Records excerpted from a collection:
#####

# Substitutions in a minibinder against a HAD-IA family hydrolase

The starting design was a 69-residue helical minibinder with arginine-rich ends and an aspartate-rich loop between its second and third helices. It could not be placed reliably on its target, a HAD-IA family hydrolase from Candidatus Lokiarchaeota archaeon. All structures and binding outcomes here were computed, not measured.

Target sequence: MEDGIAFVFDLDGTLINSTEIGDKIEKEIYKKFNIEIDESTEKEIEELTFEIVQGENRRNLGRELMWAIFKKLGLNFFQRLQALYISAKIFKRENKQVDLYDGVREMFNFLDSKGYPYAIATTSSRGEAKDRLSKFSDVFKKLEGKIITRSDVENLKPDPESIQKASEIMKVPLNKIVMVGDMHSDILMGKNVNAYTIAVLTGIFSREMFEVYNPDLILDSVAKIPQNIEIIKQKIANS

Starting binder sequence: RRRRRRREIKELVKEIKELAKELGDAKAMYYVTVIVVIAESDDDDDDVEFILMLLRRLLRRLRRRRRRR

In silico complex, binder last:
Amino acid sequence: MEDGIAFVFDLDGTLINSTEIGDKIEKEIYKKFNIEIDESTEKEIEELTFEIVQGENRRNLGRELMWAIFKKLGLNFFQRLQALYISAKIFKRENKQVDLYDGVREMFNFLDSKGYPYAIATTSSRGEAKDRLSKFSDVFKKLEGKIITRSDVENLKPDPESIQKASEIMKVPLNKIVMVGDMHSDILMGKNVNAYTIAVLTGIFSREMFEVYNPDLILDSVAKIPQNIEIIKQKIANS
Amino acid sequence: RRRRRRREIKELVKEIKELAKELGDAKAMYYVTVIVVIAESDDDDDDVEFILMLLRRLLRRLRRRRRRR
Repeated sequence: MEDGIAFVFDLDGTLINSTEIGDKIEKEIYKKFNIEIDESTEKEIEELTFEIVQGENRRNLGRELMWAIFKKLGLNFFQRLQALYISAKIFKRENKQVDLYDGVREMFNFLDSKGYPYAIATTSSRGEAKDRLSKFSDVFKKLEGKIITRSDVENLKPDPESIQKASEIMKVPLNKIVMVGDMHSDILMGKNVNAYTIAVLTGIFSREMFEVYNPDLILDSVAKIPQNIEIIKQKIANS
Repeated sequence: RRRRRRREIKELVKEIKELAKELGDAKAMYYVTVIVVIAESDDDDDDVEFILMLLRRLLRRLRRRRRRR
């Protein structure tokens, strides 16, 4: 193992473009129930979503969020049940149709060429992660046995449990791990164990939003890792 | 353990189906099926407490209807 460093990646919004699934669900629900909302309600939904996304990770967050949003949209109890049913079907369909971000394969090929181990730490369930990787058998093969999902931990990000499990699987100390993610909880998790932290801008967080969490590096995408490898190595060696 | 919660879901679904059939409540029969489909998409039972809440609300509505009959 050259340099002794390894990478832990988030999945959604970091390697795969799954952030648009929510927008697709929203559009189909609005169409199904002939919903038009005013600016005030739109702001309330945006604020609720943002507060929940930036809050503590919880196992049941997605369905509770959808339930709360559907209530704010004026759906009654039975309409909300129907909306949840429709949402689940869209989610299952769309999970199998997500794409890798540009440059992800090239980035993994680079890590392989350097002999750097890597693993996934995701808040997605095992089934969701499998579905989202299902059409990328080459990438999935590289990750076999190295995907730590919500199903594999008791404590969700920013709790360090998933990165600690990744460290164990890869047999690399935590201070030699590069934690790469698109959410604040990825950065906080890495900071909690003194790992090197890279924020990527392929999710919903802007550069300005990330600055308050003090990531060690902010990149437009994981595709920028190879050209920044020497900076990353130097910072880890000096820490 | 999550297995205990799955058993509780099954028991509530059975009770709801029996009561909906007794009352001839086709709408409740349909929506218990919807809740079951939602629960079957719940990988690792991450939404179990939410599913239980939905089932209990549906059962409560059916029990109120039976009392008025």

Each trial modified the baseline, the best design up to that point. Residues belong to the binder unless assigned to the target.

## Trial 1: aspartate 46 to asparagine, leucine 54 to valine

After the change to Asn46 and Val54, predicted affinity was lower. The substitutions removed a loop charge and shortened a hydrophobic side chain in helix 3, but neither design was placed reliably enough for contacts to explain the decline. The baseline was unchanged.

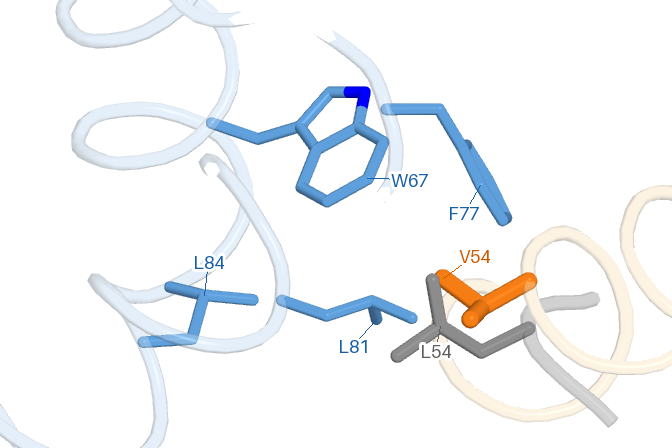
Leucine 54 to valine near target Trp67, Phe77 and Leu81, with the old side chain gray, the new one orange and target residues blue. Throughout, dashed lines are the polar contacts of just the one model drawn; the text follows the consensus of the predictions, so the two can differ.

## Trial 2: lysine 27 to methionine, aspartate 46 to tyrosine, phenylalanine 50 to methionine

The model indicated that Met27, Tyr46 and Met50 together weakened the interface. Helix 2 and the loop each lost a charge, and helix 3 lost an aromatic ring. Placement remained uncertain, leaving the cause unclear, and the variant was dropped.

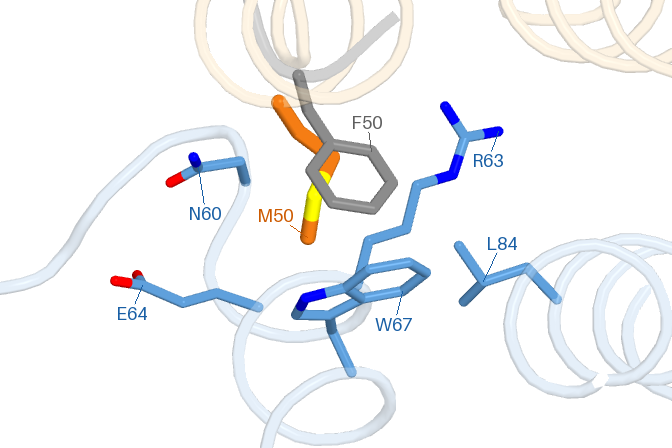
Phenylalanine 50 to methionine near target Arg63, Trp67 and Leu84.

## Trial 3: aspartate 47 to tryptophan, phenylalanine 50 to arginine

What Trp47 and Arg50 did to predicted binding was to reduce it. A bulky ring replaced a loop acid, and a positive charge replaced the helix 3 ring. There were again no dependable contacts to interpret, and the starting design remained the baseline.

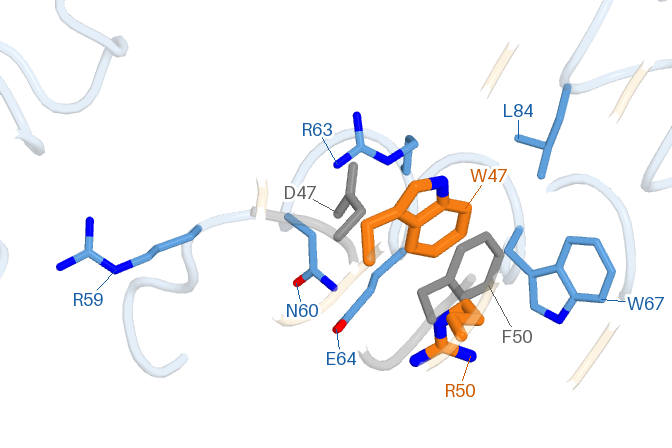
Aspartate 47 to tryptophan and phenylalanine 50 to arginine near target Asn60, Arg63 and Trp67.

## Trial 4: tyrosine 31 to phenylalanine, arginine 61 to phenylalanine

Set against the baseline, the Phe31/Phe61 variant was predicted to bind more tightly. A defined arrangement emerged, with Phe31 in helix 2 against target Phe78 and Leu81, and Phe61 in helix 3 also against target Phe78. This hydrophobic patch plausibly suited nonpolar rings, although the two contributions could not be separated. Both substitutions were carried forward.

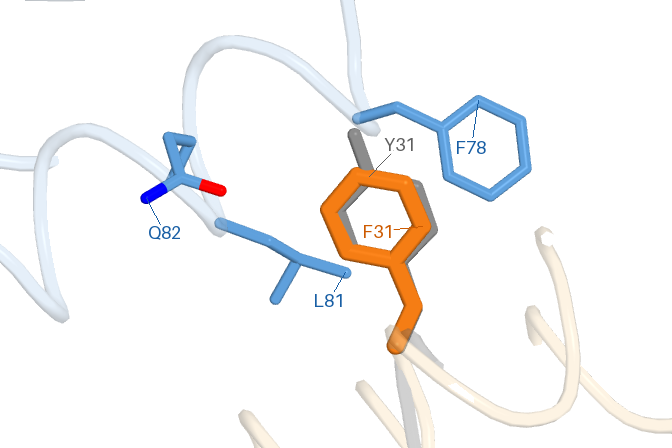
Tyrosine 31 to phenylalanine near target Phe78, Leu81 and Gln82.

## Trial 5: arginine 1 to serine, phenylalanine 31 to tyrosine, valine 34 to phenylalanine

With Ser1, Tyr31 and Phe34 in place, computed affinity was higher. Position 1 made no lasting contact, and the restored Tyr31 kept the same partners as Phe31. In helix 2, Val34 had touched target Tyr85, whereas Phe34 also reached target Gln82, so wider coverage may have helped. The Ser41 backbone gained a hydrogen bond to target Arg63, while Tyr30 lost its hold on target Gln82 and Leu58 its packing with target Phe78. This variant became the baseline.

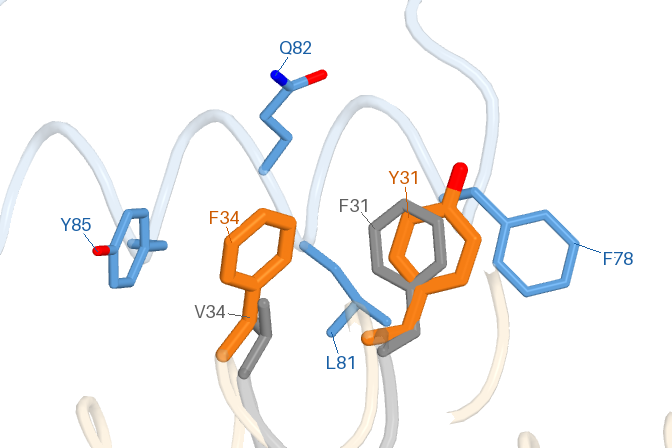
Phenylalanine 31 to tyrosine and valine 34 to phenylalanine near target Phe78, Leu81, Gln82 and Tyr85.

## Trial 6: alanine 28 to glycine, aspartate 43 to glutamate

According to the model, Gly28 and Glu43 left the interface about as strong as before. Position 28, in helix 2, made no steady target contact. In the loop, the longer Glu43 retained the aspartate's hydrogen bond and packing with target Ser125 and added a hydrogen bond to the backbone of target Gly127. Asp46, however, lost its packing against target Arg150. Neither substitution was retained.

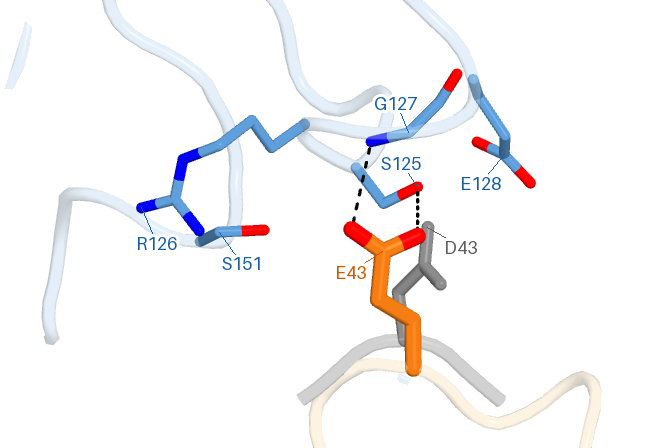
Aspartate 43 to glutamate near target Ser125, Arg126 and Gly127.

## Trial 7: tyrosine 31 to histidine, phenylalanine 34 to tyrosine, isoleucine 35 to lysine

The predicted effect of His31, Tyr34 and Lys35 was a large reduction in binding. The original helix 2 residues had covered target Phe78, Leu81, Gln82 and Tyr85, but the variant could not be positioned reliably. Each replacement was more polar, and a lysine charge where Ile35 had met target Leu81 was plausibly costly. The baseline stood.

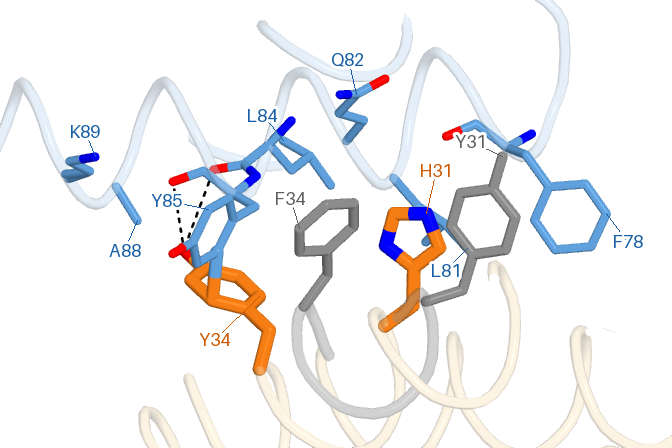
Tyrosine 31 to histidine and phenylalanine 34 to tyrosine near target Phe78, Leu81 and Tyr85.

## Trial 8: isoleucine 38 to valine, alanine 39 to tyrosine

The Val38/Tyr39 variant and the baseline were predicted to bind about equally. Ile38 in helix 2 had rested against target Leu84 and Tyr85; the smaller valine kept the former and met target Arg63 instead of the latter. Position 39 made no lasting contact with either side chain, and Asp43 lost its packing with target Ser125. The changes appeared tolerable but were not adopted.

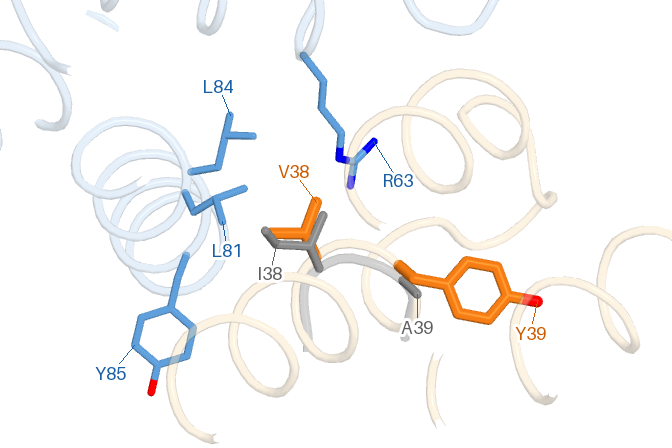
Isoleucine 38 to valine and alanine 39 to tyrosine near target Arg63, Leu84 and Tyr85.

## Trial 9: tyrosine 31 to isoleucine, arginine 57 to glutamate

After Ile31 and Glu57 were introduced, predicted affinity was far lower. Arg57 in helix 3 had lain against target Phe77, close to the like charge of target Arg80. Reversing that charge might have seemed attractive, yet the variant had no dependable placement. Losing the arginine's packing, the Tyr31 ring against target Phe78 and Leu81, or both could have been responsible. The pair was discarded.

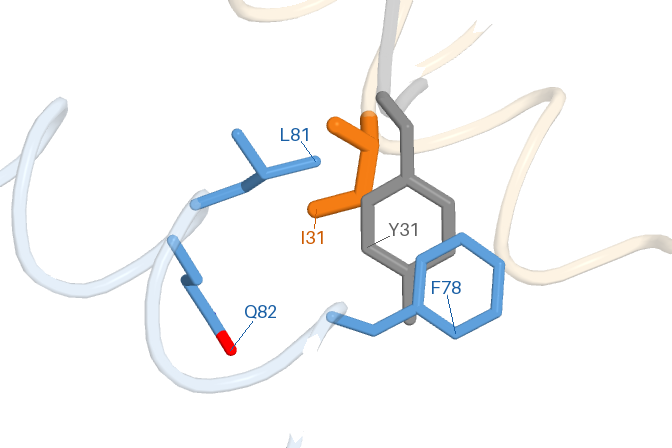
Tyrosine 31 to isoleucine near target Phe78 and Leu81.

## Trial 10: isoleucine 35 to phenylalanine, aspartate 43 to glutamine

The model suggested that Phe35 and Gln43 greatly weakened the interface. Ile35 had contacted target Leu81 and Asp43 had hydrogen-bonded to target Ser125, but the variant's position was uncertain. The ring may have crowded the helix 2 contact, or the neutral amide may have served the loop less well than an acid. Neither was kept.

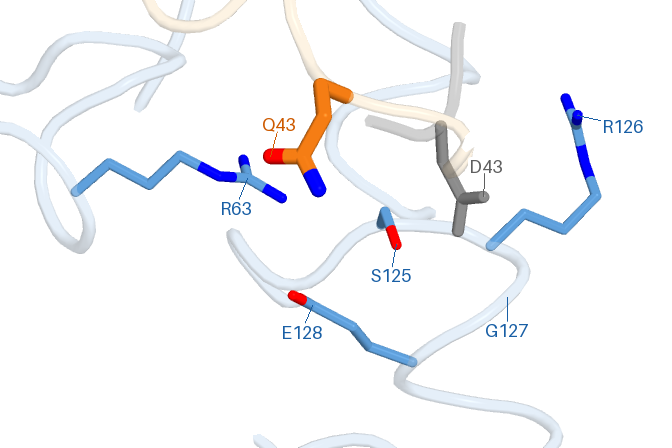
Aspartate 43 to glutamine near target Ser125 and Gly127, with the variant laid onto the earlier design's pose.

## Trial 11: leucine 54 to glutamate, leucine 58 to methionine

#####

_Task objective_
From the data, report how many lines hold "against", leaving out any other words.

_Problem solution_
5